[Start of section]
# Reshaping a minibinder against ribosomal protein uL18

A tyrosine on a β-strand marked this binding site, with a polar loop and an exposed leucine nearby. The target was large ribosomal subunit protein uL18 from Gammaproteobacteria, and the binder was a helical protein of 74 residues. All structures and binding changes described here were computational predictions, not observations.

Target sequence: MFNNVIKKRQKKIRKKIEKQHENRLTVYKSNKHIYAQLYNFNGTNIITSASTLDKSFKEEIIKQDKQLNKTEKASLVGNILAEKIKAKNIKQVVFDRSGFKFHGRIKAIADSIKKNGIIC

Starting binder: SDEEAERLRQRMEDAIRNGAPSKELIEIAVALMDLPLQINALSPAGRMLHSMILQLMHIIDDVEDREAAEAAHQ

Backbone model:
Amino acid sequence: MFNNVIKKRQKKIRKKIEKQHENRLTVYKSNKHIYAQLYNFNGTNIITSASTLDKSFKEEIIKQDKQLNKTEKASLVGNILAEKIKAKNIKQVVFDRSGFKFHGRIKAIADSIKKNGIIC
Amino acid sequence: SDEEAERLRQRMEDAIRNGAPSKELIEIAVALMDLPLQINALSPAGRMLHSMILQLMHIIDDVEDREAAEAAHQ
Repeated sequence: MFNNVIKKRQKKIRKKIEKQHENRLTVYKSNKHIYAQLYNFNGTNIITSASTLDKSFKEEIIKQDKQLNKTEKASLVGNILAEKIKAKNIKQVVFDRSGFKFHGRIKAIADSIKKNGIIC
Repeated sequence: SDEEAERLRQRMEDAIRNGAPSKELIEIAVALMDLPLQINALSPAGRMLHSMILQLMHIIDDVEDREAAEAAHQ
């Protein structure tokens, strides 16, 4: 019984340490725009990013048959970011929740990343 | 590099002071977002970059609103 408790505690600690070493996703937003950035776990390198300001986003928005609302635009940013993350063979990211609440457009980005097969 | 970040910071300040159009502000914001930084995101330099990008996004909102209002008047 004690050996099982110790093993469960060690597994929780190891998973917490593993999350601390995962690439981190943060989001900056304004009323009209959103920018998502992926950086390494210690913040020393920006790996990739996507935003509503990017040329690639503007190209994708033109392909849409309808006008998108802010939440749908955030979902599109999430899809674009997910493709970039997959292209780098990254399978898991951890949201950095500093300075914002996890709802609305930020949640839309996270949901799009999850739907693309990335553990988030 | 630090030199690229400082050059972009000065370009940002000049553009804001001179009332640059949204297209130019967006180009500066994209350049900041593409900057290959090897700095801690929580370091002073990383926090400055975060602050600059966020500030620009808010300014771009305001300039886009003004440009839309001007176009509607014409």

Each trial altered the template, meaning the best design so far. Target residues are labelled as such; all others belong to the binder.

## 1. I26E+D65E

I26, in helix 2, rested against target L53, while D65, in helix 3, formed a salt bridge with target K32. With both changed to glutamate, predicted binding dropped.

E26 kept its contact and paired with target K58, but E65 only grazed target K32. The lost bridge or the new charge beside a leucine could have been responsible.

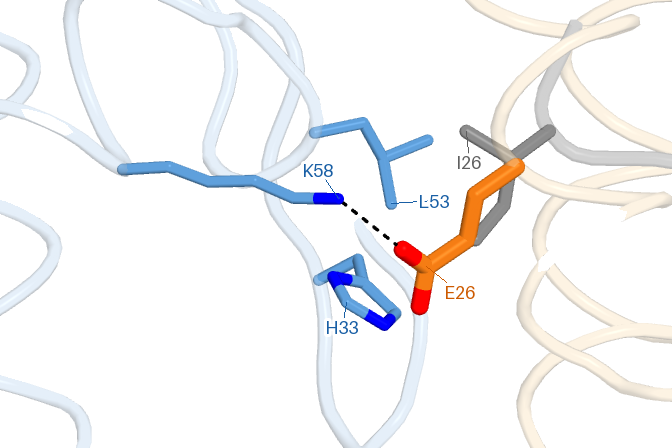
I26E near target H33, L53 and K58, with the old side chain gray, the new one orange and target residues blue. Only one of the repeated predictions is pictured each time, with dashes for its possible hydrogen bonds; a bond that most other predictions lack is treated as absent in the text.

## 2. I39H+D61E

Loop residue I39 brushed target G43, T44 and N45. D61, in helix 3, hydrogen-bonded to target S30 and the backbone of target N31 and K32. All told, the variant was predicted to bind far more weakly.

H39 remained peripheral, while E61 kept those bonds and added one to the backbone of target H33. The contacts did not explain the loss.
[End of section]
- _EXERCISE AIM_: Select every line in the records above that contains the word "residues".

- _RESULT_:
A tyrosine on a β-strand marked this binding site, with a polar loop and an exposed leucine nearby. The target was large ribosomal subunit protein uL18 from Gammaproteobacteria, and the binder was a helical protein of 74 residues. All structures and binding changes described here were computational predictions, not observations.
Each trial altered the template, meaning the best design so far. Target residues are labelled as such; all others belong to the binder.
I26E near target H33, L53 and K58, with the old side chain gray, the new one orange and target residues blue. Only one of the repeated predictions is pictured each time, with dashes for its possible hydrogen bonds; a bond that most other predictions lack is treated as absent in the text.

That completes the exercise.